O Exército? Apenas o vice Hamilton Mourão e Augusto Heleno, da Segurança Institucional, condenaram o vazamento de forma protocolar, como Villas Boas.

Legalistas do Supremo o detestam.

Moro lembra John Edgar Hoover, o todo poderoso do FBI, que manteve refém, através de dossiês, escutas e arquivos, durante 48 anos, presidentes, políticos, líderes dos direitos civis e artistas e atravessou intocável oito presidências (Coolidge, Herbert Hoover, F.D. Roosevelt, Truman, Eisenhower, Kennedy, Lyndon Johnson e Nixon).

Moro, como Hoover, tornou-se mais poderoso que a própria República.

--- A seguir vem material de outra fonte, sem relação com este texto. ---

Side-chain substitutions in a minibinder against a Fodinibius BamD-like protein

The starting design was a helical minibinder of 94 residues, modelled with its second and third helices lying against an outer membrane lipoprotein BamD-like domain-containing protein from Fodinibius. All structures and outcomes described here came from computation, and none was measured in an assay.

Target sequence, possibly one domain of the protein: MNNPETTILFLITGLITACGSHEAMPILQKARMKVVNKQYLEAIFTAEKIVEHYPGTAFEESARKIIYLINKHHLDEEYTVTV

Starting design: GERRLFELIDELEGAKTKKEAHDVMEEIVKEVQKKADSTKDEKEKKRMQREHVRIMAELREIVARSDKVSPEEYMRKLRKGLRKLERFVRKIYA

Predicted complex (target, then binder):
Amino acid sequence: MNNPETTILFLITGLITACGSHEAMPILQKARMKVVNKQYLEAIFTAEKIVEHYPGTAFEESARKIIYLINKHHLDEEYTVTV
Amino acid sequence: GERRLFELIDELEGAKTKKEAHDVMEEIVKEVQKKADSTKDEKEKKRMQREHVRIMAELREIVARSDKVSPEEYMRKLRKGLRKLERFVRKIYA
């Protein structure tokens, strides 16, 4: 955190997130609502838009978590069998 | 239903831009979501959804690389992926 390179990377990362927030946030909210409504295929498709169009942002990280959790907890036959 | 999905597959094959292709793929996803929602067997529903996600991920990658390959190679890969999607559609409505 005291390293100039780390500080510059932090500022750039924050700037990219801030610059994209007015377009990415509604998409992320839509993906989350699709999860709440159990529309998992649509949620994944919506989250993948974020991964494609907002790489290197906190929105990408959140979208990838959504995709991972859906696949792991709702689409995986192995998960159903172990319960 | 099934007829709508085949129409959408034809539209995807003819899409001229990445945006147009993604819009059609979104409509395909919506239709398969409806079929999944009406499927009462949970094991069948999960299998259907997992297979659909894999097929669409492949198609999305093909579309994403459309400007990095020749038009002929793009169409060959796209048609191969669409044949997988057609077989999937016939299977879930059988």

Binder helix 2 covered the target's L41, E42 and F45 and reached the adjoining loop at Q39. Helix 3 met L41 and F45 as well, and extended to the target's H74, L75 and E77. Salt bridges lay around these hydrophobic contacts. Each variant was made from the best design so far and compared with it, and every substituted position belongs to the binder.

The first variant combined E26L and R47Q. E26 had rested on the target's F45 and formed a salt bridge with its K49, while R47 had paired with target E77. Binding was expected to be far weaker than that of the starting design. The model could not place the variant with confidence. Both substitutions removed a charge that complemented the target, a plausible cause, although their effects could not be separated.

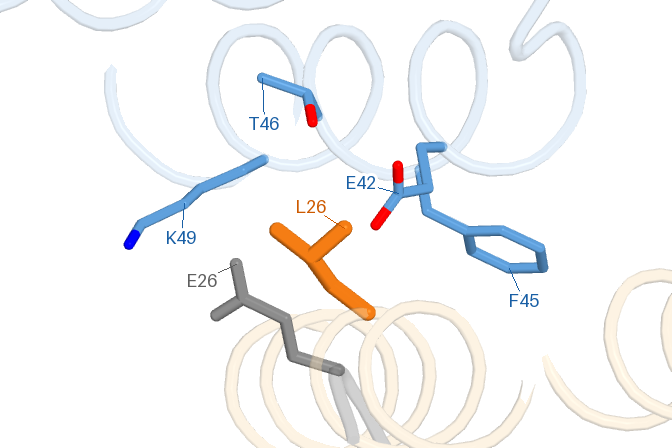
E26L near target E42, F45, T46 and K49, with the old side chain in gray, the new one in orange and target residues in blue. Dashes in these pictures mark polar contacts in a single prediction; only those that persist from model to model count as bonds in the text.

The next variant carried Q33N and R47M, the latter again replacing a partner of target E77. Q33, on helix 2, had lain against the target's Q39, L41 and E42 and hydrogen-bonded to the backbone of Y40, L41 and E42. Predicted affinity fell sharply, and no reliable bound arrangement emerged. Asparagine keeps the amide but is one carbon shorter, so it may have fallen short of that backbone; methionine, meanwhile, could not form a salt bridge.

Uma coisa é certa: vazamentos dessa grandeza (Pentagon Papers, Watergate, Snowden, WikiLeaks) foram feitos por alguém de dentro do sistema, contra os rumos tomados por ele, como Death Throat (informante do Watergate que se revelou em 2005 ser o segundo do FBI, William Felt) e Bradley Manning.

O que leva a uma suspeita: tem gente de dentro interessada em desestabilizar o governo. Bom, sempre tem.

E muita gente incomodada com tamanho poder de Sérgio Moro.